Ceramic Sector in dire straits over
GSP +

The ceramics sector which is just recovering from high energy costs and intense global competition warns of another crippling blow to the industry if the GSP + concession is removed by the European Union.

*Tableware
exporters to pay 8.5% duty under GSP
*Asks for 3-5 year extension to emerge competitive
*Loss of jobs, markets and buyers if
concession revoked
“We are still struggling with lost markets after the global financial crisis,” Ceramics Council President Dayasiri Warnakulasooriya informed the press yesterday. “We now appeal to the European Commission to consider the negative impact that the refusal of GSP+ would bring to this sector.”
Sri Lanka exports close to USD 42 million worth of ceramics annually which although of the highest quality amounts to only 1% of the global market, but 2009 has been a pressing year with the severely hit US economy resulting in many of the 15 ceramic companies looking towards the EU for new markets.
Sri Lanka exports Rs. 745.64 million worth of ceramics to EU primarily in the tableware sector and Dankotuwa Porcelain Chairman Sunil Wijesinha explained that the loss of GSP+ will have multiple impacts on the industry. His firm exported over Rs. 300 million worth of tableware to the EU from January to August and would be affected the most with 53% of their total exports leaving to EU.
Currently, ceramic exports to the EU are duty free under the GSP+ scheme which was initiated by EU with the aim of making vulnerable countries more competitive. The loss of GSP+ concession would mean that Sri Lankan exports to the EU will fall under the GSP (General Sales Preference) band where rates are still high for many ceramic exporters.
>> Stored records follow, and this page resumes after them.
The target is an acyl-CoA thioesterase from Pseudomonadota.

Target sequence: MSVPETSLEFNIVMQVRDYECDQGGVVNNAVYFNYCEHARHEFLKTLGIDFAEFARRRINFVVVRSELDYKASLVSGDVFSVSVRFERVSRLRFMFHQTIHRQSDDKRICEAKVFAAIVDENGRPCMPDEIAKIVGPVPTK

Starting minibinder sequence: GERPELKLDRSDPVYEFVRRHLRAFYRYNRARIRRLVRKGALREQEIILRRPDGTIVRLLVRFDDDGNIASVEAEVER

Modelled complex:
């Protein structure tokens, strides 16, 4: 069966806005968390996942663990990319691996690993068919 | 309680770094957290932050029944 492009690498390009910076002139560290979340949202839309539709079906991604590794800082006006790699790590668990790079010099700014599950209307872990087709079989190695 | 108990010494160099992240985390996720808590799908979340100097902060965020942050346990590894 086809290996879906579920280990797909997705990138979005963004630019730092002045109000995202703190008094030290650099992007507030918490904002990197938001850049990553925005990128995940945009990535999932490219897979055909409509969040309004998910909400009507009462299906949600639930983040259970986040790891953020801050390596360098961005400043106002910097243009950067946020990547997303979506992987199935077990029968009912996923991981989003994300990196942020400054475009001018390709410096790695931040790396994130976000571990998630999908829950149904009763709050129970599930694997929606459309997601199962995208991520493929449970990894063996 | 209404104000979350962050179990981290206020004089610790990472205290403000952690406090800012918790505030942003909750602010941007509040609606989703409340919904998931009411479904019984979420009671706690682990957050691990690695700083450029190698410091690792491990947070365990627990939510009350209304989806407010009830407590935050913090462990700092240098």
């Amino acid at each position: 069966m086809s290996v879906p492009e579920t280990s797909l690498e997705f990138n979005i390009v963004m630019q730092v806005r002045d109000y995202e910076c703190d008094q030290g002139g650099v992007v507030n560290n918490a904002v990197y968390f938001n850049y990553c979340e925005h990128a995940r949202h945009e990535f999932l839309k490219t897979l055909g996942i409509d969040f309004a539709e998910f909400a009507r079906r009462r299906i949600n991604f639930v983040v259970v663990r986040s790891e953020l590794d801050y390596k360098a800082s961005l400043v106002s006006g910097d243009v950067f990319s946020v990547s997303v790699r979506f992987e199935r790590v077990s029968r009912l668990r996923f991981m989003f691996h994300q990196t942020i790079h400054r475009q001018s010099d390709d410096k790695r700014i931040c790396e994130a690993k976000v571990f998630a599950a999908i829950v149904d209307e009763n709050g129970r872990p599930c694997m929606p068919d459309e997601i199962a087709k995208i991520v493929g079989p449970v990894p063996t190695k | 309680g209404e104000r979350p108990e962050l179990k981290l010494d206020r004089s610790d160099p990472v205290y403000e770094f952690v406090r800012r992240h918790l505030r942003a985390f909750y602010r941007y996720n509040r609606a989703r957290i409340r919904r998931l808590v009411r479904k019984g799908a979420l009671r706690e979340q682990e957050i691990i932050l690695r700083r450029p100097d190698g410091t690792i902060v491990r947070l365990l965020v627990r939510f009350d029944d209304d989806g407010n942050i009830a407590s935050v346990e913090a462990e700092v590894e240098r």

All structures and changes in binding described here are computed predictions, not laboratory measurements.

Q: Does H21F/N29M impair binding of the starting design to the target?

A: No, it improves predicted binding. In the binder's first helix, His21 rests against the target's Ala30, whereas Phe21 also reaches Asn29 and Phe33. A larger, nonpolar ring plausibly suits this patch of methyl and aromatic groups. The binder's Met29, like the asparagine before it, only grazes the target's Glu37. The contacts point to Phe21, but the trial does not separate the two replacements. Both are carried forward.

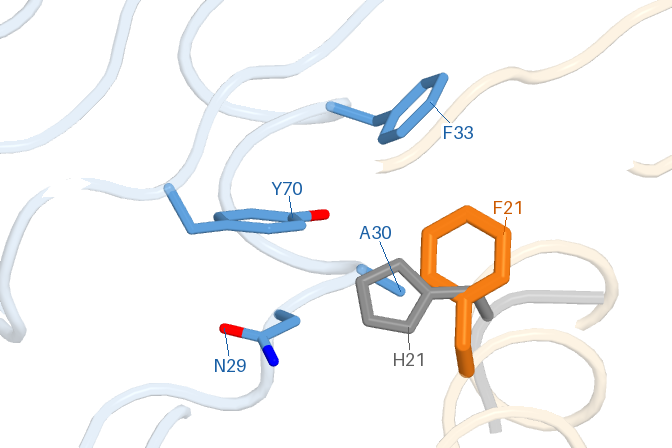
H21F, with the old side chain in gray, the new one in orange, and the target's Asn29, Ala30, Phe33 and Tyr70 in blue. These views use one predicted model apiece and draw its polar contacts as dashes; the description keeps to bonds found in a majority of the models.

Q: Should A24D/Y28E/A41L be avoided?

The sector to suffer the most from the removal of the concession however would be the tableware manufacturers.
If the EU decides to cut back the GSP+ concession, tiles and wall tiles will be taxed at 3.5% under GSP and 7% if it is a normal duty. Ornamental and other articles will be charged a duty of 2.5% under GSP and 6% under normal duty charges. However, tableware will be charged a duty of 8.5% under the GSP band where the normal duty is at 12%.
“It is impossible for us to sustain our exports to the region with this amount of duty,” Wijesinha informed, “We know we cannot rely on the GSP+ forever, but we are asking the European Commission to allow us to emerge as a competitive industry after the world recession severely affected us.” He said that the Council had not approached the Government because their stand had been very clear and must be respected.
Noritake Lanka Porcelain Executive Consultant Nimal Perera said that the GSP+ revocation would be disastrous to the industry which is on the verge of recovering. “Noritake Japan has already decided to invest Rs. 300 million more on expanding operations here and Sri Lanka has always had a competitive edge by complying to all the international auditory requirements of our buyers.” However, with countries such as Bangladesh emerging as a high quality porcelain manufacturer driven by an expat Sri Lankan team trained in these organisations, they were concerned that these competitive advantages will no longer be enough to sustain the industry.